え、俺が人のこと言えない? いやそんなはずはない。
俺はまだ何も出来ていないし、そもそもそんなに影響力を持っているわけではない。
力がたりないからな、どう考えても。
「少しだけ、ここを任せてもいいかな?」
「いいんだが、リンセルさんとアンセルさんはどこに行ったんだ?」
何か用事があるんだって、とリンさんは首を傾げる。
その細長い、知勉族特有の耳がひくひくと不安げに揺れているあたり、いやな予感がすると言うことか。
確かに、レイカー姉妹はかなりのお嬢様だって聞くし。
そういう点でも、何か問題があるんだろうか。
「たしか、シルバ君は魔剣が創れるんだっけ」
「いや、まだ……」
さすがに、2本しか完成させてないなんて言えない。
魔剣は、普通の鍛冶師は一生に1本出来ればいい方って言われているんだからな。
でも、そろそろヴァーユ先輩の分も創らないといけないし、俺も自分の魔剣が欲しくなってきたところである。
魔剣鎌【刹那≠無限】も、あれは戦闘用の魔剣で人を護ると言うよりは、人を護る手段を増やすというほうが正しい活用方法だろう。

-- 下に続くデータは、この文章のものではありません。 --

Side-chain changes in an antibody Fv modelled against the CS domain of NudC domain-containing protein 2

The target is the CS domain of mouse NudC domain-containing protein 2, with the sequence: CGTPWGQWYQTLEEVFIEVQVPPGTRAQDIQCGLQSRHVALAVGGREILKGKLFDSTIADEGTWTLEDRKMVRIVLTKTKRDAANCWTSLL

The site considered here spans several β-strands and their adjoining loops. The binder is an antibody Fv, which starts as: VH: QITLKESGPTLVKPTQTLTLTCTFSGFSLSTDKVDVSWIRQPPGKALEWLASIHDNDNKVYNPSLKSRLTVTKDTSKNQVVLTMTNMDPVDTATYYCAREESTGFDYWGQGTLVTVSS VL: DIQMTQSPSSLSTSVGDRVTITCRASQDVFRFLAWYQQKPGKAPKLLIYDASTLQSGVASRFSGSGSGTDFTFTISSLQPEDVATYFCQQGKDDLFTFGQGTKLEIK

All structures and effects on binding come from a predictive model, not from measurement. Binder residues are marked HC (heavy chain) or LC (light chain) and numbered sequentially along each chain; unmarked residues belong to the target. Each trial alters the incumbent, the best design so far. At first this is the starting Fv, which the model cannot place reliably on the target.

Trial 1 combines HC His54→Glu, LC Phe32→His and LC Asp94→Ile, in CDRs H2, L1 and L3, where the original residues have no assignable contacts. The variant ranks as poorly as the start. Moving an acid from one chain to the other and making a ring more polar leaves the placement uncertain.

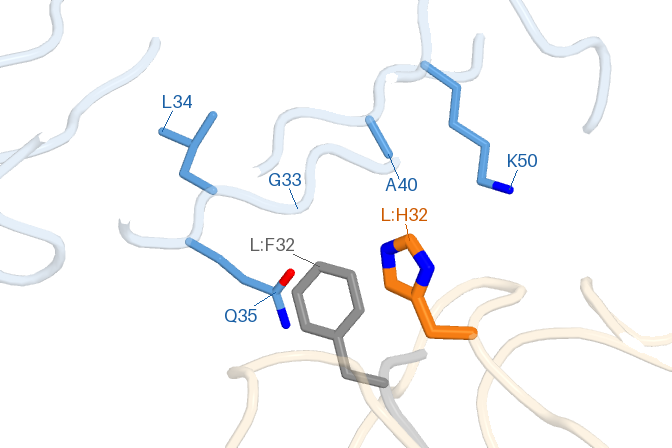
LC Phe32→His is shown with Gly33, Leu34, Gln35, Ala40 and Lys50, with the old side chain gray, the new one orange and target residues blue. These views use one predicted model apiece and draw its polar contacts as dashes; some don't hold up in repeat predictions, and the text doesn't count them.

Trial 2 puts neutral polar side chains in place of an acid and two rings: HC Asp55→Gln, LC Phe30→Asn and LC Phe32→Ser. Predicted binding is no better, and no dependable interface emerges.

力の圧倒的なごり押しではなく、あくまでも俺自身が考えて動かなければならないのだ。
誰かを護る……か。今の俺は誰を護ればいいんだろう? 何を護っていけばいいんだろうか。
「ま、今はまだ頼まないけど……魔剣以外に、創れるのかな?」
「わからないが、おそらく」
俺の、ヘーハイスからもらった力は【魔武具創造】だ。
おそらく、魔剣のみならずいろいろな物が創れるんだろう。
そんな力を、俺がどんな場所で使っていくのか、それがかわれば俺の未来も変わる、か。
「うー、ちょっとだけ仮眠とってくるね」
「ああ」
とんとん、と階段を上がっていく音。
どうやら、リンさんが2階に上っていったようだ。
俺は、目の前で目をつぶり、安らかな寝息を立てているランに目を向け、少しだけため息をついた。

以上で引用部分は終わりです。